Defunct British company

John Charles & Co was a British coachbuilding company founded in 1932 and based initially near Kew Gardens, London.

==John Charles & Co==
On the collapse of coachbuilders Chalmer & Hoyer two ex-employees John I. Dalrymple and Charles H. Livesay purchased some of the equipment and set up as a new company John Charles & Co at South Avenue, Sandycombe Road, Kew. They quickly assembled an impressive range of customers and produced a variety of saloons and open bodies on chassis as varied as the Alvis Speed 20, Ford 8, Lagonda M45, Lagonda Rapier, Morris 10, Singer 9, Wolseley Hornet, Railton and Lancia Dilambda.

They took a stand at the London Motor Show in 1933 and 1934. In 1934 they moved to larger premises in Brentford, West London and gained orders from Citroën and Crossley Motors. They also started to use the name Ranalah as a brand name on some of their bodies.

The rapid growth seems to have taken a toll on finances and in early 1935 the company failed.

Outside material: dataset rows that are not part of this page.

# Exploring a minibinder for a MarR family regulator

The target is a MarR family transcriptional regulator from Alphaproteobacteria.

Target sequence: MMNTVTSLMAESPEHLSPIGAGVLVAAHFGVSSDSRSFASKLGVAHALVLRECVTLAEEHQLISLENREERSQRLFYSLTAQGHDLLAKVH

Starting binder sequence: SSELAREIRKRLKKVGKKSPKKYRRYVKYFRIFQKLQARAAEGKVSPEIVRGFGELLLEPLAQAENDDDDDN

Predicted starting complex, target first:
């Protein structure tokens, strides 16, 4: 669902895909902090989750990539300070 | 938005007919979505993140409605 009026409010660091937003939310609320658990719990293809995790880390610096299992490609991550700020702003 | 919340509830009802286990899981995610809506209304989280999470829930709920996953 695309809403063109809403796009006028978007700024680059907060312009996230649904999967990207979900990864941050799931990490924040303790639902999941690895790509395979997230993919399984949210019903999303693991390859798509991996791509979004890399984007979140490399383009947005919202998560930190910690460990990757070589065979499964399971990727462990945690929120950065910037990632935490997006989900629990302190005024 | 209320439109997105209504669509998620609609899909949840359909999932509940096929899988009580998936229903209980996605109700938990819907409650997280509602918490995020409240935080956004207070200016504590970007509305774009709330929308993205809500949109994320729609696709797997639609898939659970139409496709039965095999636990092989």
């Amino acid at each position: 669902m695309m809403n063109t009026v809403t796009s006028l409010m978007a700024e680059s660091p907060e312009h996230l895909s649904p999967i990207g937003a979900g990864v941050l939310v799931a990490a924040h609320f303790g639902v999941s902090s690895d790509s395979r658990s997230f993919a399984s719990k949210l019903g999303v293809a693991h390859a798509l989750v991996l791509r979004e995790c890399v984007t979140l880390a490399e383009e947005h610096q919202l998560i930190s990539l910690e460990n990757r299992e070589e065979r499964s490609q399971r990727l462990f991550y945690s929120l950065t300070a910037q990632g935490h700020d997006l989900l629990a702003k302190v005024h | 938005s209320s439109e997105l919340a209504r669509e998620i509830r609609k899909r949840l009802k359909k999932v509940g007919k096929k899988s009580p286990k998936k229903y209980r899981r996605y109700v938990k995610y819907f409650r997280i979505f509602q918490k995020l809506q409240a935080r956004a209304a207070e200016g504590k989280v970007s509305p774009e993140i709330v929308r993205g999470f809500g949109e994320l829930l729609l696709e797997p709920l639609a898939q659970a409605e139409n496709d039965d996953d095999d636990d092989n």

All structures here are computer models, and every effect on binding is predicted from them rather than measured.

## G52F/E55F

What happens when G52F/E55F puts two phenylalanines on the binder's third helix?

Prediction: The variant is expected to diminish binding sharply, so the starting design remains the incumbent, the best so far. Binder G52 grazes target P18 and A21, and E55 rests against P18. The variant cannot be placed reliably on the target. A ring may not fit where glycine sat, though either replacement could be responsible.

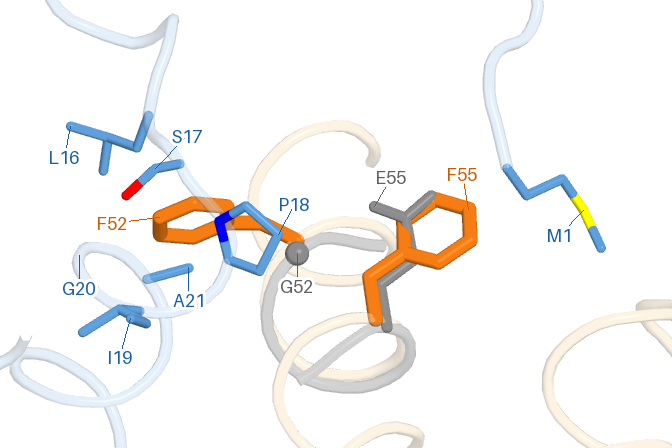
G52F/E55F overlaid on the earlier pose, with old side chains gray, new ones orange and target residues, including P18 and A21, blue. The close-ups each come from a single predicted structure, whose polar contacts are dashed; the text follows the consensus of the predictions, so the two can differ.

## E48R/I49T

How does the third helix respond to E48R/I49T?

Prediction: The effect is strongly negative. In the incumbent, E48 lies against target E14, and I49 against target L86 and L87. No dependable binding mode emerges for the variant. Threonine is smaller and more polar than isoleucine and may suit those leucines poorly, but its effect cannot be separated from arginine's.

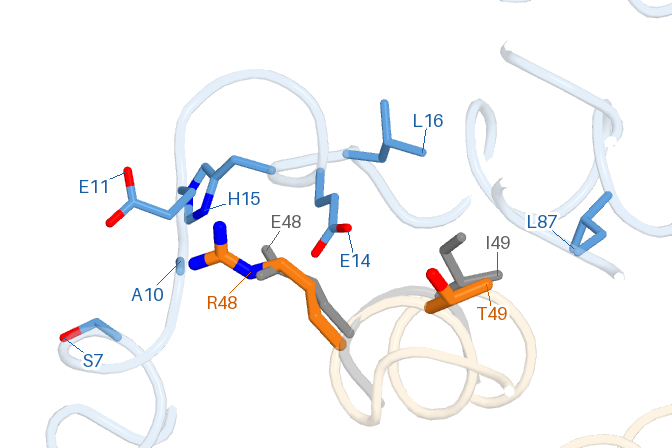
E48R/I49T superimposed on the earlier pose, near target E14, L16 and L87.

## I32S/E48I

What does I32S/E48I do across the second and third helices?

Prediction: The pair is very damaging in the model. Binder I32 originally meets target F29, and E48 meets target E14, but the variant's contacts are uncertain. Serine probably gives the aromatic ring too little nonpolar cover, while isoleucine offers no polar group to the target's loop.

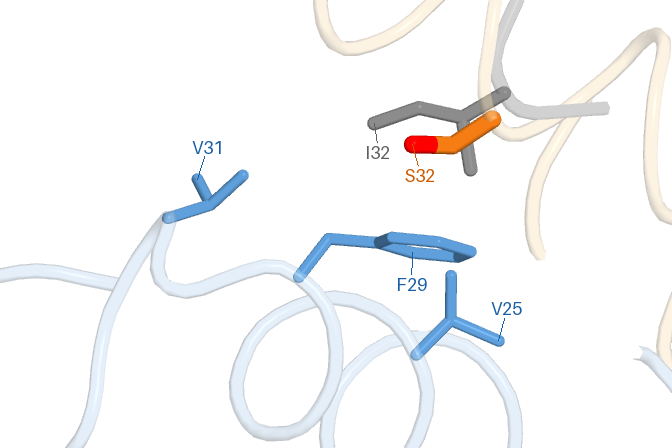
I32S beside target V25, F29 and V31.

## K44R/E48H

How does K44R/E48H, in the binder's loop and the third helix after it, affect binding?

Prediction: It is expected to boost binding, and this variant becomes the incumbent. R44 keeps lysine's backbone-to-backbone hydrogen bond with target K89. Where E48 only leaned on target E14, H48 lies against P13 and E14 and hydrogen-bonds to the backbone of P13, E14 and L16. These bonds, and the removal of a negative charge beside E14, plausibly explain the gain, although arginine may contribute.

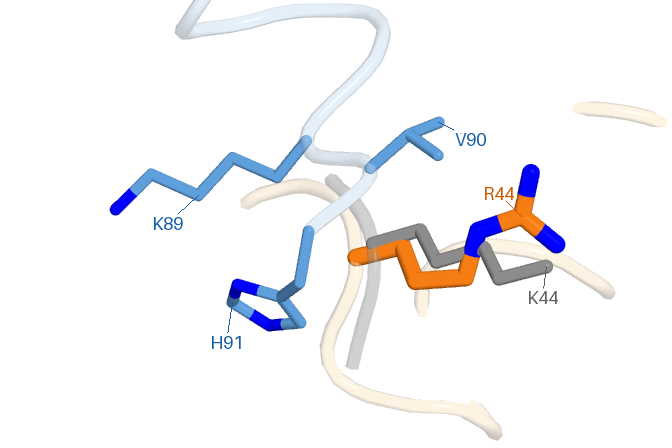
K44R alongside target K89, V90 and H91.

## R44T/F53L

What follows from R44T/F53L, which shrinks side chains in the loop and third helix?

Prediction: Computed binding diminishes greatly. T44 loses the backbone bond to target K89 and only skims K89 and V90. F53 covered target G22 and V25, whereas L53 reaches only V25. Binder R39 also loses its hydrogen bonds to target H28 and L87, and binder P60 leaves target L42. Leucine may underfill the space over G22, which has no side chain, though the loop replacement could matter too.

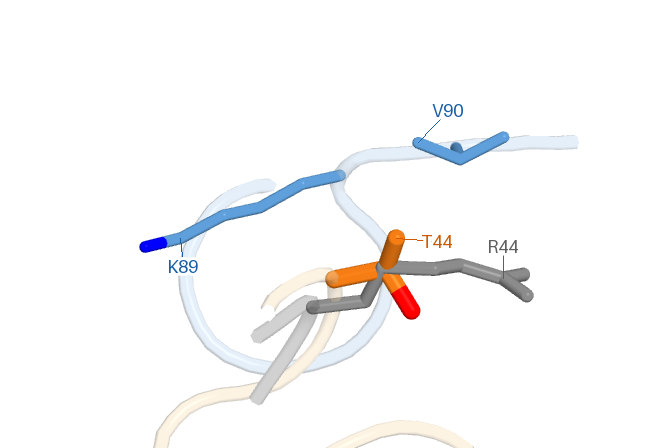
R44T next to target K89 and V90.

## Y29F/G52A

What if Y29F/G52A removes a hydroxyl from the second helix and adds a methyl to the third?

==Ranalah Coachworks Ltd==
In 1935 a new company was started in Morden Road, Merton, London SW19 to take over the assets and continue the business of John Charles and named Ranalah Coachworks Ltd taking on the brand name of the old company. Some of the old orders seem also to have moved to the new firm as Railtons were being made almost immediately. A contract was also agreed in 1935 to make Sandringham cabriolets to fit on a variety of chassis. This design was by Vehicle Developments, a company started by H. W. Allingham who had been a founder of Chalmer & Hoyer.

Ranalah exhibited at the London Motor Show from 1936 to 1938.

They also were supplying tooling as advertisements appeared for the Ranalah English wheel.

In 1937 they diversified into sheet metal work for the aircraft industry with an additional address at High Street, Tooting, London SW17 and with the outbreak of war car work stopped.

After the Second World War, the premises were taken over by Rolls-Royce dealer Jack Barclay and occupied by their service department and coachbuilder Gurney Nutting, itself part of the Jack Barclay group.